Wikipedia traces modern iLUC to a 2008 paper published in Science1. The lead author of this publication, Timothy Searchinger, is not a scientist. He is an environmental lawyer and policy wonk. Unsurprisingly, the paper reads more like a legal brief and less like a logic- and data-driven report of facts. It has been broadly criticized by career modelers like Dr. Michael Wang of Argonne National Labs and well-known venture capitalists like Vinod Khosla2. The scientific gravitas for this paper is provided by Prof. Richard A. Houghton, a well-regarded ecologist who spent his career calculating the consequences of land use change. However, most of the references are to his own publications, which is the perfect situation for a data-light echo chamber.
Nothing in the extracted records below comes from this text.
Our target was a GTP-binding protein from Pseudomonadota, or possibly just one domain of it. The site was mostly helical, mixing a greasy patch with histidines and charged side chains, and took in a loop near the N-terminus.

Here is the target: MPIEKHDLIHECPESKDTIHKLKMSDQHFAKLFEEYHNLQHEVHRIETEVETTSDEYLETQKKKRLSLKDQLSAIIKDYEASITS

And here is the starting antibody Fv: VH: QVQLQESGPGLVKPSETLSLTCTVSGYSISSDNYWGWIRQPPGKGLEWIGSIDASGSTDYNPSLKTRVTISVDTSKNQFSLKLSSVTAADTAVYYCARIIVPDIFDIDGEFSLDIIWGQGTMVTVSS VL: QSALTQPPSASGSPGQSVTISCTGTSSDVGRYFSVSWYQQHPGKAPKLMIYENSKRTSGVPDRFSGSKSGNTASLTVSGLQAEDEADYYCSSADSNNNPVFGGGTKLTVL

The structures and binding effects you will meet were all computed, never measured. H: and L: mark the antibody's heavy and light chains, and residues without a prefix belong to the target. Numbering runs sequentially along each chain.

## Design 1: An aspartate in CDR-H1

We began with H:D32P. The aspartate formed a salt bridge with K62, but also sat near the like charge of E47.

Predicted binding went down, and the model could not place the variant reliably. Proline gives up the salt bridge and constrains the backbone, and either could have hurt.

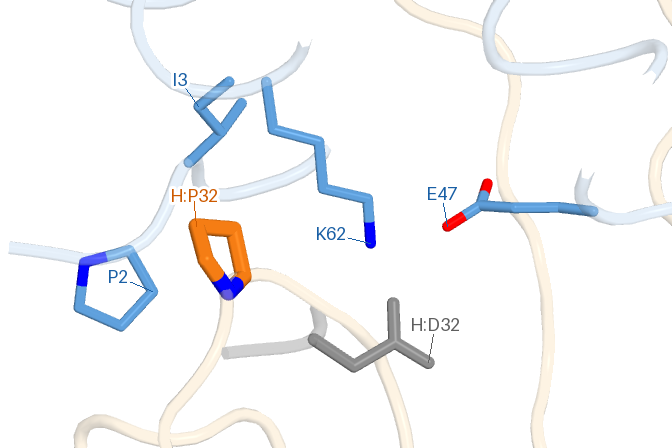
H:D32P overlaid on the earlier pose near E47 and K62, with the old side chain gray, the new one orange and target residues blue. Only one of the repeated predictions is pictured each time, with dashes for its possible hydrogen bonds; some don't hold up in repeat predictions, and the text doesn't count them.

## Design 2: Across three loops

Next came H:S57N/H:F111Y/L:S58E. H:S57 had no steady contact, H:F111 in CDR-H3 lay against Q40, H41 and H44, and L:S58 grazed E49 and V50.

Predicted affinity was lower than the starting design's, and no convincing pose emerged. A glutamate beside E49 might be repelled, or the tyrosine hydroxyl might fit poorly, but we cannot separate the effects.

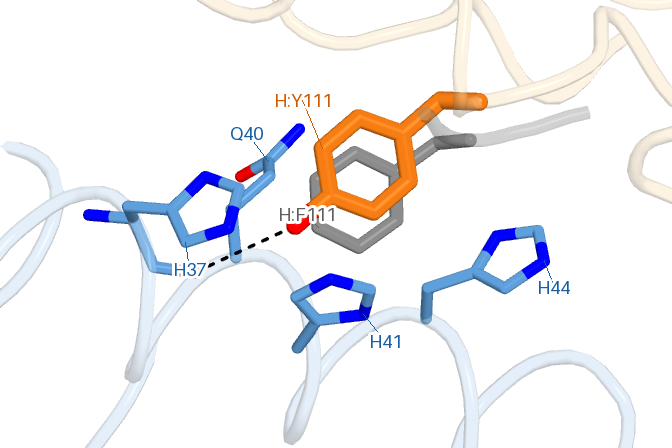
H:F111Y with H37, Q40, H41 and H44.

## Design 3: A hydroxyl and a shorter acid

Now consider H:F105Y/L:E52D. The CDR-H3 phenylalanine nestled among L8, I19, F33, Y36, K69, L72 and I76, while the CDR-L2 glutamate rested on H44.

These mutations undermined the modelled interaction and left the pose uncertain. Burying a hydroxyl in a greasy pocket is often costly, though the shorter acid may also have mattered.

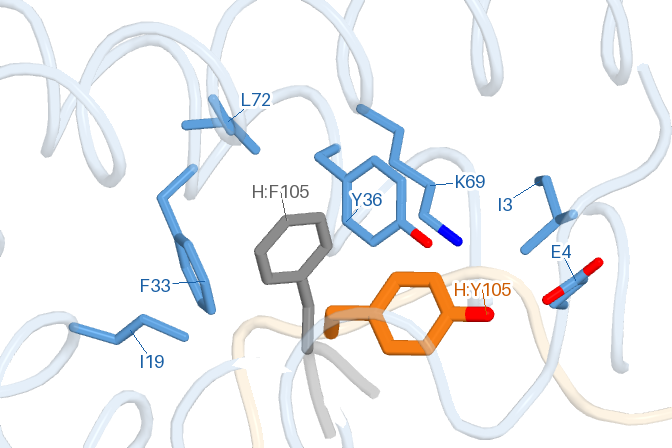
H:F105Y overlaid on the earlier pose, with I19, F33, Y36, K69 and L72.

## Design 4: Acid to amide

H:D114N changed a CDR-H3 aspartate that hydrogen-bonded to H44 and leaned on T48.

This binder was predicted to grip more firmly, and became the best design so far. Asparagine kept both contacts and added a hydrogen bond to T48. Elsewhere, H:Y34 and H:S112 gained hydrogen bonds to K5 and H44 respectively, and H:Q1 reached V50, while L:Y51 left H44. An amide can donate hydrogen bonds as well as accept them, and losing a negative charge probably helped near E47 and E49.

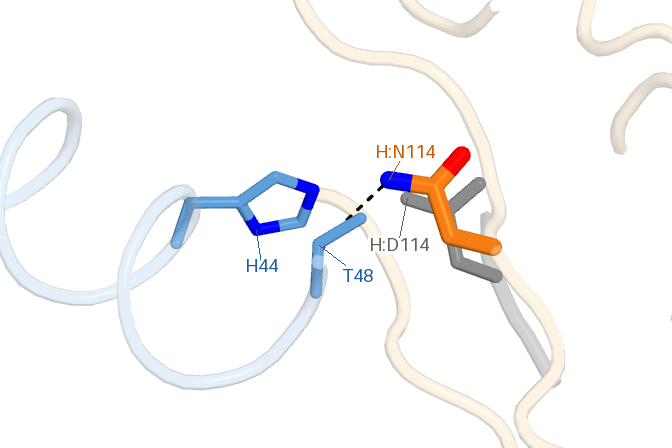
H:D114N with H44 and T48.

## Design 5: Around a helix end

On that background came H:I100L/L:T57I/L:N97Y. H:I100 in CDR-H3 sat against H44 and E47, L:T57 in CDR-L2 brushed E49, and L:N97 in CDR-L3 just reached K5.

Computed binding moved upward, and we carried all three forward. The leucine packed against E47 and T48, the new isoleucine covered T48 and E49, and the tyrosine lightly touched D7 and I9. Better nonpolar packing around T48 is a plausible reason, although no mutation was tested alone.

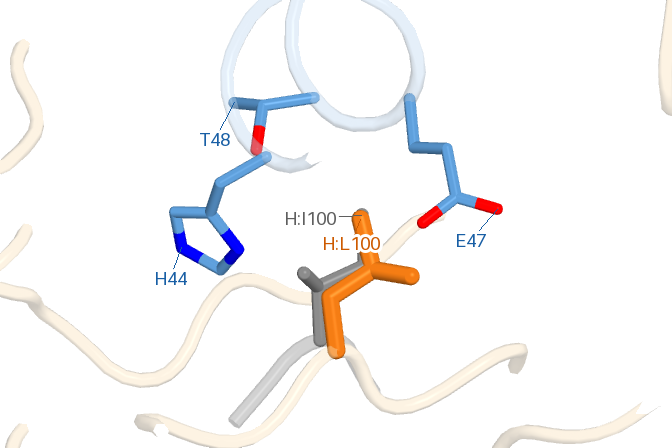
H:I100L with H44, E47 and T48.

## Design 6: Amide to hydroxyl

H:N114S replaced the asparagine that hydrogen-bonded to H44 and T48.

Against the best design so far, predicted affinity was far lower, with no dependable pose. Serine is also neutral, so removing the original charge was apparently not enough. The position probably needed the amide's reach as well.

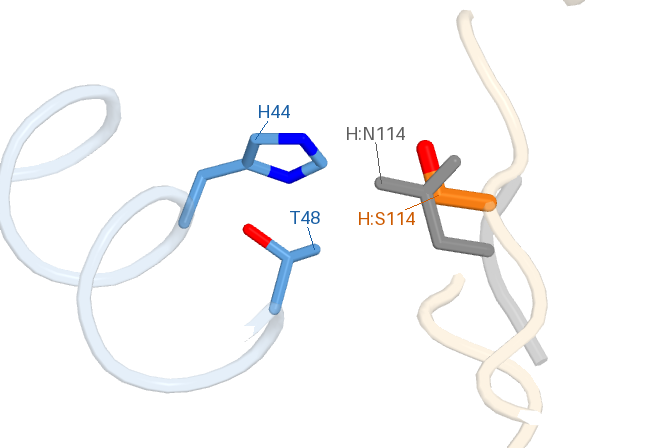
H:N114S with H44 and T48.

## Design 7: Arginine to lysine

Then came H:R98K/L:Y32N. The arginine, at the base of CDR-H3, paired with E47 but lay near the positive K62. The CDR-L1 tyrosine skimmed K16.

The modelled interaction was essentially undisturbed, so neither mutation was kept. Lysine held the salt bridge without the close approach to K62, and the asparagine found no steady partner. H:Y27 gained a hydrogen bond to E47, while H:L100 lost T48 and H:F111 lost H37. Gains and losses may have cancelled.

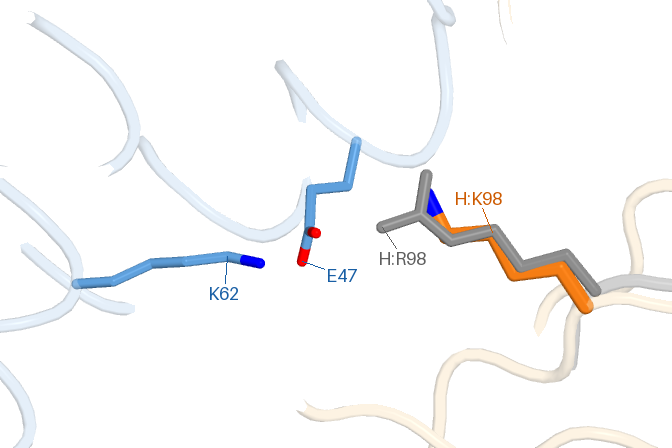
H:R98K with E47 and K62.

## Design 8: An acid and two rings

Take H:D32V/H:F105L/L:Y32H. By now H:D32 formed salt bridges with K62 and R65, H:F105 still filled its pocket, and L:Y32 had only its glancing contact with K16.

Prof. Houghton was also responsible for the 1984 “missing sink” review I covered a while ago3. The key figure:

In 1984, Prof. Houghton claimed that changes in the biosphere account for a third of all carbon emissions, in sharp contrast with geochemists, who asserted that the biosphere is actually a small sink for carbon. To make the numbers jive, Houghton invoked a fudge factor, a “missing sink” for the emitted carbon. As I’ve covered previously, the “controversy” has been resolved in the natural course of scientific progress. The IPCC favors the geochemist’s view. In modern climate models, the contribution to emissions from land use change is minimal, within a spitting distance of zero.
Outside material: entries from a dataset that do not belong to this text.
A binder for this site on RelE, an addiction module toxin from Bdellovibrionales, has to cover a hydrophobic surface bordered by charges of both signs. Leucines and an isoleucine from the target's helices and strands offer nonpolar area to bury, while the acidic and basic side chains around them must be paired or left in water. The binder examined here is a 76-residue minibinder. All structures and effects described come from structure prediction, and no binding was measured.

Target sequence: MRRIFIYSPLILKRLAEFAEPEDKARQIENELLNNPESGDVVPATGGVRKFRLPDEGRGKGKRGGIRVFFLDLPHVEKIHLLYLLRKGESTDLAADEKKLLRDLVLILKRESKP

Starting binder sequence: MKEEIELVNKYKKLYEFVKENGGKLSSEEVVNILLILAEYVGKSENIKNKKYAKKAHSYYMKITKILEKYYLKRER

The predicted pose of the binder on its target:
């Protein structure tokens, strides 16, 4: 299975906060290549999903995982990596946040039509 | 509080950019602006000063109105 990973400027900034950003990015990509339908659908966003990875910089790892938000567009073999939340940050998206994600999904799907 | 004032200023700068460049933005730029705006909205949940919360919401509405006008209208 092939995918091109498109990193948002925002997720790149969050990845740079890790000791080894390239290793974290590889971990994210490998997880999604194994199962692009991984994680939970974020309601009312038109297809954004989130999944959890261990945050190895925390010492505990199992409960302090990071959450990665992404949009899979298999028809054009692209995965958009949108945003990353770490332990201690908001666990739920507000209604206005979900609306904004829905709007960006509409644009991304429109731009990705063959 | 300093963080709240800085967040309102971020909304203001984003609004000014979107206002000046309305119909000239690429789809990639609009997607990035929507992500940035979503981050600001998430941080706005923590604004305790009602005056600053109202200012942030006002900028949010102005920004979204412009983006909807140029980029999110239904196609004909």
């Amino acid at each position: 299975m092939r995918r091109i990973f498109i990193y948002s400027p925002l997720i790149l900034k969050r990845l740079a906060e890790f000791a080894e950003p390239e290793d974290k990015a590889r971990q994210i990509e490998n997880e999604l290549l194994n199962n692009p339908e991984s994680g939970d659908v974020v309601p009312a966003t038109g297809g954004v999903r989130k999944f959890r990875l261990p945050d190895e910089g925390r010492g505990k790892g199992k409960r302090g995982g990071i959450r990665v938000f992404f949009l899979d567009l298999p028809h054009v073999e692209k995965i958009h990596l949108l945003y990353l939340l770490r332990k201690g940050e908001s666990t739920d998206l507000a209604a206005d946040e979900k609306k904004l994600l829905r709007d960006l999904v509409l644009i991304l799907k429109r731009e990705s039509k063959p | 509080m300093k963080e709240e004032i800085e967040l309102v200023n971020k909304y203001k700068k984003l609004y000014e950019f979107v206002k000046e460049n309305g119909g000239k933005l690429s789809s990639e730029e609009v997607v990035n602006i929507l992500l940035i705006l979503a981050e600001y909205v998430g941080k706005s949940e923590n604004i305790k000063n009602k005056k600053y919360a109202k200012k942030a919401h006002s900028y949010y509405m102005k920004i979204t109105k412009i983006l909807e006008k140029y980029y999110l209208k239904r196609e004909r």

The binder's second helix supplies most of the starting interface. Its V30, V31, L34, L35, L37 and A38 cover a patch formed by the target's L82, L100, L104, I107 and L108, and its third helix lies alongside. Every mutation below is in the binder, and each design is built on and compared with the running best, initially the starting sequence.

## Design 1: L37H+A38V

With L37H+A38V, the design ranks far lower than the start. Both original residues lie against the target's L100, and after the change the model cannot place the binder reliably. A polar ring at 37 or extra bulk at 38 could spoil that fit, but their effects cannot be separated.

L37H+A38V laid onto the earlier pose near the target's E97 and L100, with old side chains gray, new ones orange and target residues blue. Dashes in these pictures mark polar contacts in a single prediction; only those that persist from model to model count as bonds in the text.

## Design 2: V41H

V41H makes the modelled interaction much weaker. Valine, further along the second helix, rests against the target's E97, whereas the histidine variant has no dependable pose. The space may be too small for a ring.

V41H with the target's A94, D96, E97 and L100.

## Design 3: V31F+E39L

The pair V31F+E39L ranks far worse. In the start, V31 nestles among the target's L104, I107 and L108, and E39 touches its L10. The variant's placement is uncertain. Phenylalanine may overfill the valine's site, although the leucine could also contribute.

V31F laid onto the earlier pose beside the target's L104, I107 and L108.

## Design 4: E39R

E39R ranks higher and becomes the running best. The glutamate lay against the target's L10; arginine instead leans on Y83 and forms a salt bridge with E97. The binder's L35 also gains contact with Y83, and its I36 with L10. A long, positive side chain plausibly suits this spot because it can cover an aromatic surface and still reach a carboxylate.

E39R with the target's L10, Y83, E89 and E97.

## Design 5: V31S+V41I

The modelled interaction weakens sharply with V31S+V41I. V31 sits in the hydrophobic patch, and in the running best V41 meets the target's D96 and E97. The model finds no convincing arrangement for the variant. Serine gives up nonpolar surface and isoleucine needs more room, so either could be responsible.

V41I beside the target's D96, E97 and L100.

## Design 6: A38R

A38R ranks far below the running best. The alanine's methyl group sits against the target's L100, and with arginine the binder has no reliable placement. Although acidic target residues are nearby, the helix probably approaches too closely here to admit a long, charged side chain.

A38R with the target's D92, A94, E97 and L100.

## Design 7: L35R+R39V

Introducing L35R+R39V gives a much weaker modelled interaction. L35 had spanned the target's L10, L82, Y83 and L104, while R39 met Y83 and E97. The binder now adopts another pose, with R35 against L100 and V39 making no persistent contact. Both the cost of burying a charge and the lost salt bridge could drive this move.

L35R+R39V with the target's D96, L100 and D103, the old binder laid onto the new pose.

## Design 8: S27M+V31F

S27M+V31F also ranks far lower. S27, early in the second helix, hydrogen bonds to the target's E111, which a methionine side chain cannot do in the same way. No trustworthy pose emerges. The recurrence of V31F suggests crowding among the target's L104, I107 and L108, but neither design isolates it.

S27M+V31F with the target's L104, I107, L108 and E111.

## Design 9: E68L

But where did the problem come from, and how should policymakers adjust their thinking? I traced Houghton’s modeling back to its origin, including a 1983 Science paper4 that invokes a model that leads to the conclusion of a massive release of carbon. This paper, in turn, refers back to a 1981 book called Carbon Cycle Modelling5, the proceedings of a 1979 academic meeting in La Jolla, California. In this book, the basis for the model is explained with several primitive modeling diagrams, like these:

In the abstract of this chapter, the authors state the modeler’s premise:

Carbon is released to the atmosphere as harvested wood and soil organic matter are oxidized following either of two major disturbances: the harvest of forests or the transformation of natural systems to agriculture.
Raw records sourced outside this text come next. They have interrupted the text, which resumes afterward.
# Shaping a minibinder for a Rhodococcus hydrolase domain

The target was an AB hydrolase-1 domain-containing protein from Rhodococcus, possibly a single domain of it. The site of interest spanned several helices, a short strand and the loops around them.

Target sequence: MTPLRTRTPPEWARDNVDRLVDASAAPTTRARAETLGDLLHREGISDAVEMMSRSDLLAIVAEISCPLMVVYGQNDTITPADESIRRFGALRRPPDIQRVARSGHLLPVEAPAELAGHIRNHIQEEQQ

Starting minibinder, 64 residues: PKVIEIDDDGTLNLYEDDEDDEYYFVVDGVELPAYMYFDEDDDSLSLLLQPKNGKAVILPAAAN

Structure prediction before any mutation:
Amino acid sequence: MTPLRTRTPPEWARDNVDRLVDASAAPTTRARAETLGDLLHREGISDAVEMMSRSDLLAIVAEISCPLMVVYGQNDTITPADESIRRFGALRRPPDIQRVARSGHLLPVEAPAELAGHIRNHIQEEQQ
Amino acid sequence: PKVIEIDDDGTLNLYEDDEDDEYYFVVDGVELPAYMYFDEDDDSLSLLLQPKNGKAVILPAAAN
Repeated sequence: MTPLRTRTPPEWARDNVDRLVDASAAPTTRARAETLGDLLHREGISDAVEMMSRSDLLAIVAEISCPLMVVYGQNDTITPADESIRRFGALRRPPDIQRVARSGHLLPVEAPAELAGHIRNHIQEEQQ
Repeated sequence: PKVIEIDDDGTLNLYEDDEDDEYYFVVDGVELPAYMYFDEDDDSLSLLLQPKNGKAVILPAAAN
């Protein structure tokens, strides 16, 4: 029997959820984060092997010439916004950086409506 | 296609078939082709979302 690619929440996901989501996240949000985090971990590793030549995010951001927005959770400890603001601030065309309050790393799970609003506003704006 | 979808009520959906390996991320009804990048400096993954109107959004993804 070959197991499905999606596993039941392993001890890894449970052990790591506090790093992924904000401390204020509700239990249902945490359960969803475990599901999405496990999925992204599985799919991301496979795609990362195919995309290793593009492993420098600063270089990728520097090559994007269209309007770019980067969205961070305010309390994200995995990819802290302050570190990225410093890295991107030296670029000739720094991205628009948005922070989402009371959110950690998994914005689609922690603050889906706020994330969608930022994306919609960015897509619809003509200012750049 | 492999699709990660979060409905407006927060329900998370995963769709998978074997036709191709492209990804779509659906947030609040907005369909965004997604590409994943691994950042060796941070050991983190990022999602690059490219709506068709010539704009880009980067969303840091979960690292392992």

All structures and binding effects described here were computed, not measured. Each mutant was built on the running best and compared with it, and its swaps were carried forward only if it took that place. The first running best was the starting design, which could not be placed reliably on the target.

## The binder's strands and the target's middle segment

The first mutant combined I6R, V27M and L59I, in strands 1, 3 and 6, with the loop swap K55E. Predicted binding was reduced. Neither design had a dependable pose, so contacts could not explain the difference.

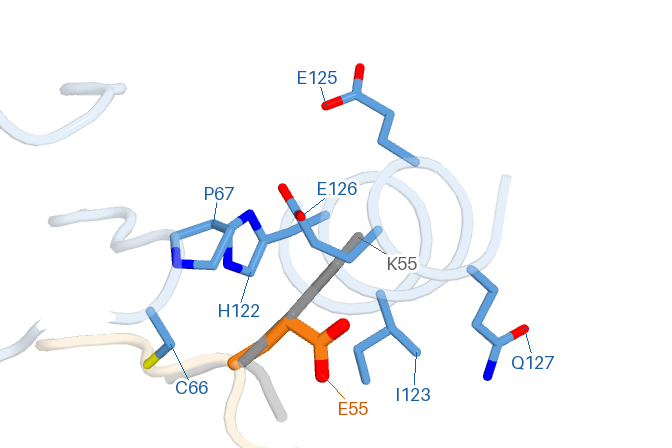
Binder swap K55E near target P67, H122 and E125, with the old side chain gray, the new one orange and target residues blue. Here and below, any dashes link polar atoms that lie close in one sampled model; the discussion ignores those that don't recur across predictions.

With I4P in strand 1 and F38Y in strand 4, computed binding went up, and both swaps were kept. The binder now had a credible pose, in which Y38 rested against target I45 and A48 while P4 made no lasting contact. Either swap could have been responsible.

Ah. So, the ecosystem model assumes that harvested vegetation is burned to completion or decays by oxidation. From a modeling perspective, at the point labeled “harvest,” all ecosystem carbon is presumed to be released into the atmosphere. Alternatively, if an ecosystem is converted to agriculture, carbon is permanently reduced until agriculture is abandoned, probably because most agriculture favors annual crops.

There’s no accounting for the obvious: Harvesting removes carbon from land, so what we do with the harvest matters a lot more than the change in land use.

But now we have potentially testable assumptions that underpin iLUC.

1. Given the increase of biofuels in our fuel mix in the past few decades, are there measurable changes in land use that support the one-for-one substitution assumed by iLUC?

2. While the amount of carbon in a given land area (as seen in the figure above) naturally decreases with harvest, is an undisturbed ecosystem really at a steady state?

Like all models, we know that ecosystem models are wrong, so that’s not the point of the exercise. The question is, are these ecosystem models practically useless because they are based on such wrong-headed assumptions buried beneath layers of complexity?